## [What to produce]
If a line in the records contains the string "lies", show that line.

## [Excerpted records]
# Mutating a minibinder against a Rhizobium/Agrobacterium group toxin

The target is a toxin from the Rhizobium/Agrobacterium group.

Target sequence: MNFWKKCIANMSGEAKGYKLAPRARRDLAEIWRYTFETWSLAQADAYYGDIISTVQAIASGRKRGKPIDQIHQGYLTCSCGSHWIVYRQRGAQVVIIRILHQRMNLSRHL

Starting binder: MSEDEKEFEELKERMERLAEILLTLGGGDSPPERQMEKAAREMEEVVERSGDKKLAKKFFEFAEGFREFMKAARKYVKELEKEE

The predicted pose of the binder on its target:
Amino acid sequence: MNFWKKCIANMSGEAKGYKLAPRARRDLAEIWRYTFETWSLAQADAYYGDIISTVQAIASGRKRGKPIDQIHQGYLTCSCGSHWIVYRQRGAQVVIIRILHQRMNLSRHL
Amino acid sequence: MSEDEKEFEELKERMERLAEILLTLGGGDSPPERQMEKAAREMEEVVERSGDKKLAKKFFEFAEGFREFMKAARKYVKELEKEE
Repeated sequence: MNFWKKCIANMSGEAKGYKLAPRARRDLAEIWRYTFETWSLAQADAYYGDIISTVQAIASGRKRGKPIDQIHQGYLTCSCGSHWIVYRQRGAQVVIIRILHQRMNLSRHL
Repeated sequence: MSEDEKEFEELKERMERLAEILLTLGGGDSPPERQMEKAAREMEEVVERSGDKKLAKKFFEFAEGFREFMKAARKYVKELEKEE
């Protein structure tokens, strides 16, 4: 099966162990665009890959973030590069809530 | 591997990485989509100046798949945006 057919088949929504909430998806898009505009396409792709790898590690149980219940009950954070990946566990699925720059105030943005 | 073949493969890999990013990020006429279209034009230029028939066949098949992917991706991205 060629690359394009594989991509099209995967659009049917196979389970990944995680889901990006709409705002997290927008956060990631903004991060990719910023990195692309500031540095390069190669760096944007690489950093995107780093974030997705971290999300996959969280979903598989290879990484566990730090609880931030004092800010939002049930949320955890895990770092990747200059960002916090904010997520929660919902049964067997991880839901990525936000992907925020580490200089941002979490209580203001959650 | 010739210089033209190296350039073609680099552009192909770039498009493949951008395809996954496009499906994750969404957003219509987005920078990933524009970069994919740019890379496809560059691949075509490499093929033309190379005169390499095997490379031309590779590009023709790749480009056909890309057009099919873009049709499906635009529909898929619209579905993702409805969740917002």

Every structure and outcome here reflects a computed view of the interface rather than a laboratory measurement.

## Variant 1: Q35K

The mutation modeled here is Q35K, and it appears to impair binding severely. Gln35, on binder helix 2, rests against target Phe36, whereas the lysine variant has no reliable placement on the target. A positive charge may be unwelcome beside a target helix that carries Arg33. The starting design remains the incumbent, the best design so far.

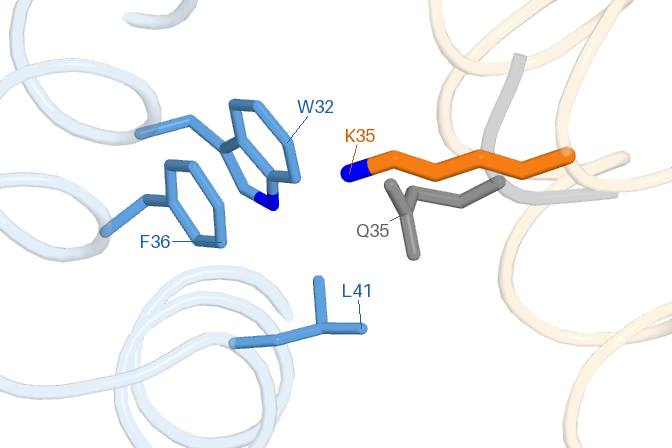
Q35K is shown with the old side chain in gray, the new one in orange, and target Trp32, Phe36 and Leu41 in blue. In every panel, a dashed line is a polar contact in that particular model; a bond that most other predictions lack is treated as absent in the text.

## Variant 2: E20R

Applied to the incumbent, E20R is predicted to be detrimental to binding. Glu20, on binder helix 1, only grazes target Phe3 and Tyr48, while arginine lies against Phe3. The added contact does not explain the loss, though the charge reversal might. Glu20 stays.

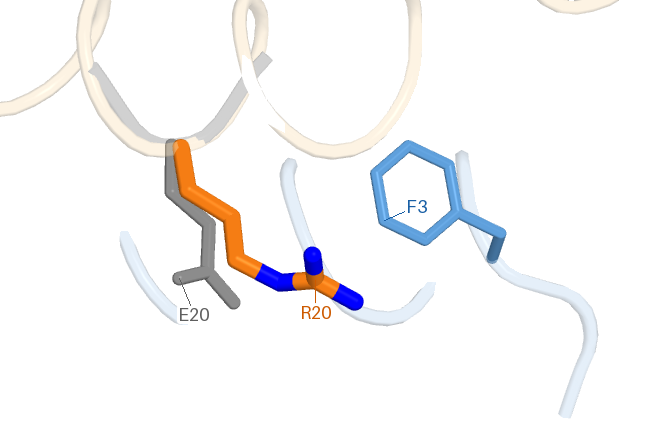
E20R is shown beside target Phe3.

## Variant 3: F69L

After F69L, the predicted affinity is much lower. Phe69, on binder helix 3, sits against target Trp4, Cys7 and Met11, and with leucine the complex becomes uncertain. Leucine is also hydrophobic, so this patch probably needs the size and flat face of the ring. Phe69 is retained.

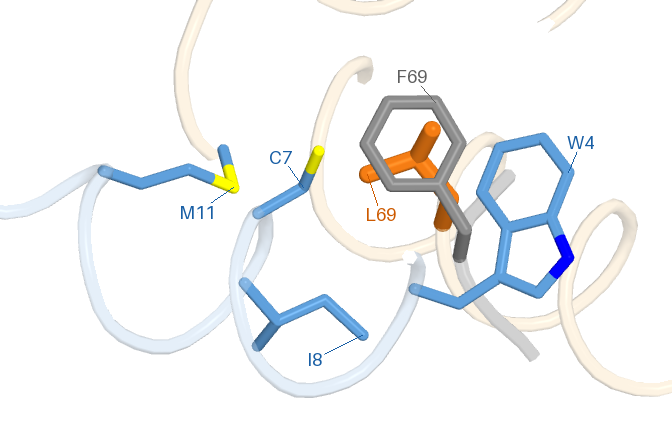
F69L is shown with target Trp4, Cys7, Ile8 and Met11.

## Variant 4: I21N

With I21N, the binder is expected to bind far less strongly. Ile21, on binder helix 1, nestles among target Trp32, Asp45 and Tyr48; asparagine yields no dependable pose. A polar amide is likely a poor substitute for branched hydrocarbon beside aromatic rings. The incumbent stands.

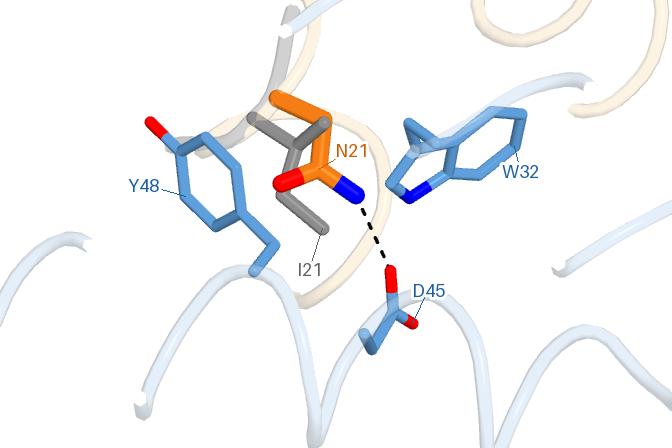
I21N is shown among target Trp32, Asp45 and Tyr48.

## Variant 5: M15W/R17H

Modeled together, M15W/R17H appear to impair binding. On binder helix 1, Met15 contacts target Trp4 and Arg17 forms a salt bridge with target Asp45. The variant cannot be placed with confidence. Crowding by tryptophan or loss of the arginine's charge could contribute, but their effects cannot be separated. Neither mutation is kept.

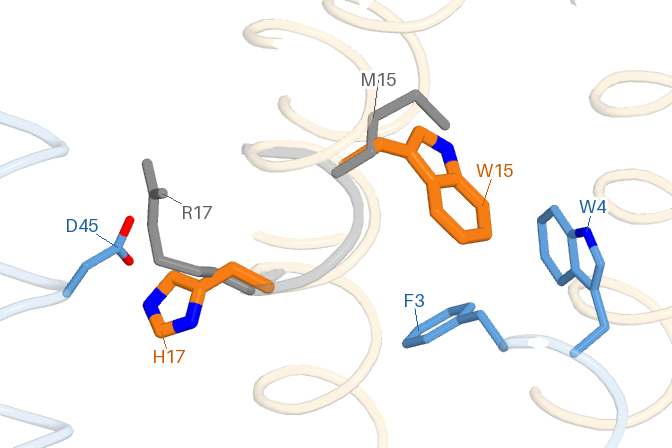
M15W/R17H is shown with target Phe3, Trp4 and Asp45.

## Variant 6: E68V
--
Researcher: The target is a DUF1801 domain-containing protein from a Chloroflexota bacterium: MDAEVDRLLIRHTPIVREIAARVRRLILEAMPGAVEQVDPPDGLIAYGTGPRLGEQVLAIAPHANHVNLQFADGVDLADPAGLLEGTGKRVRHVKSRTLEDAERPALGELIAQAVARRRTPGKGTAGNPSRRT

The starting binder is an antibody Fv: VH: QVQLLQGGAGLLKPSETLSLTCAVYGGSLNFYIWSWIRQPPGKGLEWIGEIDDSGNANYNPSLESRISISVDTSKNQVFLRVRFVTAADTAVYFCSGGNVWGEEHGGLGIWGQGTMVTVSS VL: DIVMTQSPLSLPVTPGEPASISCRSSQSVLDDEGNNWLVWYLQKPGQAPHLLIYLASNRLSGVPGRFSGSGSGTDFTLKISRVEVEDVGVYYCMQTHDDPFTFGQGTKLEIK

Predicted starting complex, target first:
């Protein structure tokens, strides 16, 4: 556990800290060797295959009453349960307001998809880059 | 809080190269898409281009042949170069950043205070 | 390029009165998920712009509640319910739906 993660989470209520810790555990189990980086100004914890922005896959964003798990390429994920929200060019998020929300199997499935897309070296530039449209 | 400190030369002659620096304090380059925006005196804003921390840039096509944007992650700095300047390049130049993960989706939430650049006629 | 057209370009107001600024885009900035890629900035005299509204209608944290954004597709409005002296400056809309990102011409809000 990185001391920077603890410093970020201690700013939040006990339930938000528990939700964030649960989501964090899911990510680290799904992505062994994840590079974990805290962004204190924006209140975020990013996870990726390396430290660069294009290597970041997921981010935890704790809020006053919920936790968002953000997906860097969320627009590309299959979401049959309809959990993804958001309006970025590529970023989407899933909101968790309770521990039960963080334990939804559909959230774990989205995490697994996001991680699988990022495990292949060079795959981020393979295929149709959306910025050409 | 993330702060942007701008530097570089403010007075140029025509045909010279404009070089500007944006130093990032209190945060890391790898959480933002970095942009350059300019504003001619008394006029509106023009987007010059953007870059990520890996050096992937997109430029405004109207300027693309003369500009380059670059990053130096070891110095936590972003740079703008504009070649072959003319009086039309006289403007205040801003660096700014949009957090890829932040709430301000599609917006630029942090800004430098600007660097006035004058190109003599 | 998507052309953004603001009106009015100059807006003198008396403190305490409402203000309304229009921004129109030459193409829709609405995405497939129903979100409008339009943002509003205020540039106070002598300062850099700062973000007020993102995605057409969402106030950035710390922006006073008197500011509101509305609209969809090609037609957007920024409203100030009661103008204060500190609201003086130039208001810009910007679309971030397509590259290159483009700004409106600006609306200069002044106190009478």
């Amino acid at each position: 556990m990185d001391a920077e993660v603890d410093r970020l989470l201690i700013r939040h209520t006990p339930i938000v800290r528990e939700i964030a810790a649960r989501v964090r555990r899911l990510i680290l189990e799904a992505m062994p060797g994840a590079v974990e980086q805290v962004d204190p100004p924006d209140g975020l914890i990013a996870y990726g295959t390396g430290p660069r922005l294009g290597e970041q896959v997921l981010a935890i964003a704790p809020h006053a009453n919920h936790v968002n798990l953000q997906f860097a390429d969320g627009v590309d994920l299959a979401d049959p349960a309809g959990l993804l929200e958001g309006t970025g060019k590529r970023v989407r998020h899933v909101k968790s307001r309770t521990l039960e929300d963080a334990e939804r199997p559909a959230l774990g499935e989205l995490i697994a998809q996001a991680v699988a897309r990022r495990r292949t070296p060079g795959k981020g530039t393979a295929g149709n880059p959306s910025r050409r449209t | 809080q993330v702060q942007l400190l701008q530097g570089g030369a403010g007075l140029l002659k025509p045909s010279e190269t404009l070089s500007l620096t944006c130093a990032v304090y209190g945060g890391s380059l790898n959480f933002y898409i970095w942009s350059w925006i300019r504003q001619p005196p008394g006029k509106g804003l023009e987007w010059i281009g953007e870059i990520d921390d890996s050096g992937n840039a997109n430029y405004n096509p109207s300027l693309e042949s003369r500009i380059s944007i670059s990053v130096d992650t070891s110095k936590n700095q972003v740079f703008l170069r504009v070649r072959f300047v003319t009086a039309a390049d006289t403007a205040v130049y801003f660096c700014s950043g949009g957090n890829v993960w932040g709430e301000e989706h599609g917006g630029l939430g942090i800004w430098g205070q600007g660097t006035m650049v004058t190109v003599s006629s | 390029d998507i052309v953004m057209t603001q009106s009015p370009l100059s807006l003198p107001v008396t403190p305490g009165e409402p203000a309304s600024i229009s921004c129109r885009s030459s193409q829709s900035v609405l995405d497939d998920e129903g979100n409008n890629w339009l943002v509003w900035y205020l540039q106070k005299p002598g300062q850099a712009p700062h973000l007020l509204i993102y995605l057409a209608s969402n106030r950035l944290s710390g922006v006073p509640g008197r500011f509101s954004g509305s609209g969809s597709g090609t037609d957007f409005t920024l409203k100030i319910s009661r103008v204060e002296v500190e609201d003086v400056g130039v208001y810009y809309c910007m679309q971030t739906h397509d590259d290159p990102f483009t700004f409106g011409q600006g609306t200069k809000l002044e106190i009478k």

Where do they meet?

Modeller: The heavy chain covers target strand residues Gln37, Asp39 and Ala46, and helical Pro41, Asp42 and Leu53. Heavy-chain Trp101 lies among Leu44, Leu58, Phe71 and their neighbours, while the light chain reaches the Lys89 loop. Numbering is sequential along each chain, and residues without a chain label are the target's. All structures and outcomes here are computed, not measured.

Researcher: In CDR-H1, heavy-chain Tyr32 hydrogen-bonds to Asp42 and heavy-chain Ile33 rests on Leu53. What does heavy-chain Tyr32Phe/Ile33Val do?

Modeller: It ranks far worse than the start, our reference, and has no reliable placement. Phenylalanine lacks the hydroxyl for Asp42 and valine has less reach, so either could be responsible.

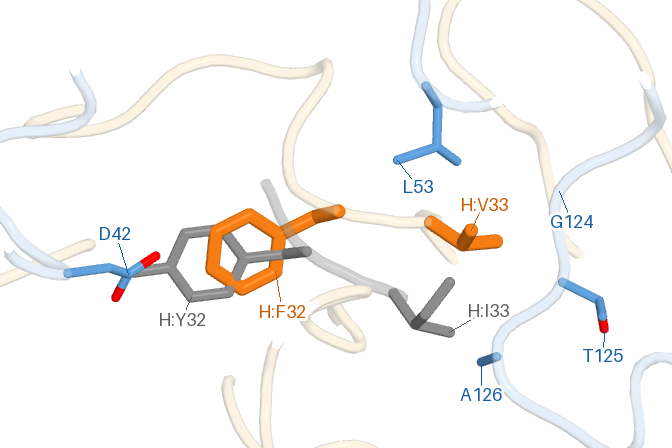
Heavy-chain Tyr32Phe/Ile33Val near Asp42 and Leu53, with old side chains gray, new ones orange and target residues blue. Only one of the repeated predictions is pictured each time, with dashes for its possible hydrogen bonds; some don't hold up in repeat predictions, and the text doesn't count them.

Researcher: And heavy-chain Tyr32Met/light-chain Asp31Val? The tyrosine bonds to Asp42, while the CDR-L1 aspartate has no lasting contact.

## [Answer for the task]
Applied to the incumbent, E20R is predicted to be detrimental to binding. Glu20, on binder helix 1, only grazes target Phe3 and Tyr48, while arginine lies against Phe3. The added contact does not explain the loss, though the charge reversal might. Glu20 stays.
Modeller: The heavy chain covers target strand residues Gln37, Asp39 and Ala46, and helical Pro41, Asp42 and Leu53. Heavy-chain Trp101 lies among Leu44, Leu58, Phe71 and their neighbours, while the light chain reaches the Lys89 loop. Numbering is sequential along each chain, and residues without a chain label are the target's. All structures and outcomes here are computed, not measured.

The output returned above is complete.